From the Research
No, mastitis and breast abscesses can occur both during lactation and outside of the lactational period. While lactational mastitis is more common, affecting approximately 2-10% of breastfeeding women, non-lactational mastitis and breast abscesses can develop in non-breastfeeding women and even in men 1. Lactational cases typically result from milk stasis, often with bacterial infection (commonly Staphylococcus aureus), while non-lactational cases may be related to periductal mastitis, smoking, diabetes, steroid use, or other conditions affecting the breast tissue.
Key Points to Consider
- Treatment for mastitis generally includes antibiotics such as dicloxacillin or cephalexin 500mg four times daily for 7-10 days, adequate breast drainage (continuing breastfeeding if lactational), and pain management 2.

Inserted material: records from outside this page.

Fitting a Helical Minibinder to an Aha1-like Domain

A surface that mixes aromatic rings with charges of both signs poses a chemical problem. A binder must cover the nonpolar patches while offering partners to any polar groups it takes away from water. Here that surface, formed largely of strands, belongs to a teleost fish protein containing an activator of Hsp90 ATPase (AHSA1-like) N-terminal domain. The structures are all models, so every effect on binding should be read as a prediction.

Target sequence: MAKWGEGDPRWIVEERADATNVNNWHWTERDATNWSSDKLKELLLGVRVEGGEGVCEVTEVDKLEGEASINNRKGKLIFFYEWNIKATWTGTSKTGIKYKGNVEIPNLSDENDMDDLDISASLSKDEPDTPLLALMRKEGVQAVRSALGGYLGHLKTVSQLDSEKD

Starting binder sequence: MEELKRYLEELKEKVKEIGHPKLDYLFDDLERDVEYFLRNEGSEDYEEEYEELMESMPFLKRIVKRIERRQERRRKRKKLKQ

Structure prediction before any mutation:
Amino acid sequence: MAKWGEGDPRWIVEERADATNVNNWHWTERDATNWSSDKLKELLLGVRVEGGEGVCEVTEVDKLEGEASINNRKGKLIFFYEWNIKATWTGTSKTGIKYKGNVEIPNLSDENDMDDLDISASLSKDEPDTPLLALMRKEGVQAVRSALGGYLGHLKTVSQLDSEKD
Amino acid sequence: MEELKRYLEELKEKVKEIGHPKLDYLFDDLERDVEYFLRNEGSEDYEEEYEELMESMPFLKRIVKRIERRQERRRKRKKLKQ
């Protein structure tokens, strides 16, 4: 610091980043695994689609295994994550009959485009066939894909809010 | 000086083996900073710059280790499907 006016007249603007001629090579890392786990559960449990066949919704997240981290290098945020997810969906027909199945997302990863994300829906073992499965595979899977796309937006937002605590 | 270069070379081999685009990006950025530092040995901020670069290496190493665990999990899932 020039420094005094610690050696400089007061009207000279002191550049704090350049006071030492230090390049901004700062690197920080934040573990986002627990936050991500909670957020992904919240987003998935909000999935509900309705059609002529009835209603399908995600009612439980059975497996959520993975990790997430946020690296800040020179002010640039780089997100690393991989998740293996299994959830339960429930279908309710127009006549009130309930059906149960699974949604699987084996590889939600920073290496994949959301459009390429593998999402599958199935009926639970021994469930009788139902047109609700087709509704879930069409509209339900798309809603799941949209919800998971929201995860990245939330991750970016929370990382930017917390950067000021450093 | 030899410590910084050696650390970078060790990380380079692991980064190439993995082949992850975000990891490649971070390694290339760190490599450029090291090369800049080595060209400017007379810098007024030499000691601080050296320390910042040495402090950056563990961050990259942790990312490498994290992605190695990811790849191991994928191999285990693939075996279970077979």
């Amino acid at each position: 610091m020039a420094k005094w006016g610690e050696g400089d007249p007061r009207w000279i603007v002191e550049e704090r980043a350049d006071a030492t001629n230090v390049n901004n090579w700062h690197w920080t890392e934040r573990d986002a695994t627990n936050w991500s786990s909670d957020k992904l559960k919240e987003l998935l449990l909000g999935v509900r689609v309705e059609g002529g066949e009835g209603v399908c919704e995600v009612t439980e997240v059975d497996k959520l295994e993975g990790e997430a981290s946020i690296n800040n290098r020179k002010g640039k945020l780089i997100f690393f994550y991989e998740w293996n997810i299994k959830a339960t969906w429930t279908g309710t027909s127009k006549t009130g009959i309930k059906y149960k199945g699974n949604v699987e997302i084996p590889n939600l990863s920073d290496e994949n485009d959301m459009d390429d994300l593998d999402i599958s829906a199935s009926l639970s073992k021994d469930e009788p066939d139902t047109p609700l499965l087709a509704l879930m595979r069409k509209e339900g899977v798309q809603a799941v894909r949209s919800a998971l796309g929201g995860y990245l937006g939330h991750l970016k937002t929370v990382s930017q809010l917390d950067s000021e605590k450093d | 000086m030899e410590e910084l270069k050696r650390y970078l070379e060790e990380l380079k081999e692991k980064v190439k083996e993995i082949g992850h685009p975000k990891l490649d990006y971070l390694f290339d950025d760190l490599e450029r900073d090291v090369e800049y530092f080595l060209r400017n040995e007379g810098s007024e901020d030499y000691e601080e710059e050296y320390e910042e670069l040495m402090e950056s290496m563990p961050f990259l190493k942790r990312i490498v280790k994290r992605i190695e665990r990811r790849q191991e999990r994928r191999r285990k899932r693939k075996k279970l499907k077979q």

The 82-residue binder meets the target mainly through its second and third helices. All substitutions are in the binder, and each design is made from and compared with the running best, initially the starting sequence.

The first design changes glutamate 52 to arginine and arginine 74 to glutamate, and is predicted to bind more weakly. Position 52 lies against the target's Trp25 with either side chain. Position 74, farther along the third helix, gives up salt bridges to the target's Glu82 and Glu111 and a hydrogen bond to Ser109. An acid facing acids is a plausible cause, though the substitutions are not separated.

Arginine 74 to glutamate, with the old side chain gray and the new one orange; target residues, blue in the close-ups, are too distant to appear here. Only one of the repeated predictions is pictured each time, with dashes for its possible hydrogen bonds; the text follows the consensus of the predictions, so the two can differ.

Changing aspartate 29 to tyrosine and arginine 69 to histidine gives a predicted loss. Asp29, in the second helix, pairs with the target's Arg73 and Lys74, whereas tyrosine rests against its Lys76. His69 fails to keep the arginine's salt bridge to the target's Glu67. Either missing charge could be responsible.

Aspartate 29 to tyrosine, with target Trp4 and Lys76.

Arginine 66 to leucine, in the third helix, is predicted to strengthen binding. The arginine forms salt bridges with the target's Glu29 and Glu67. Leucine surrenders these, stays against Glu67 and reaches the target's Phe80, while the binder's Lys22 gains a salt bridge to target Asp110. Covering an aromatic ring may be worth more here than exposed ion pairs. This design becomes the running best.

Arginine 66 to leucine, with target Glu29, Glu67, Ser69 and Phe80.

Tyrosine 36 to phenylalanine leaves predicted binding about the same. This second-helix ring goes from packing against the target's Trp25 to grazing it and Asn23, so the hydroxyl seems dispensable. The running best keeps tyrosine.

- Breast abscesses require drainage, either through needle aspiration or surgical incision, along with antibiotics 3.
- Non-lactational cases may require investigation to rule out inflammatory breast cancer or other underlying conditions.
- Prompt treatment is essential in all cases to prevent complications such as abscess formation or sepsis 4.
Management and Prevention
- The primary aim of all therapy is a quick reduction of pain to allow continued breastfeeding, if applicable 4.
- Education on preventive measures is crucial for all healthcare workers involved in postnatal care 4.
- Each particular form of breast disease requires a specific therapy, ranging from conservative measures to antibiotics and surgical procedures 4.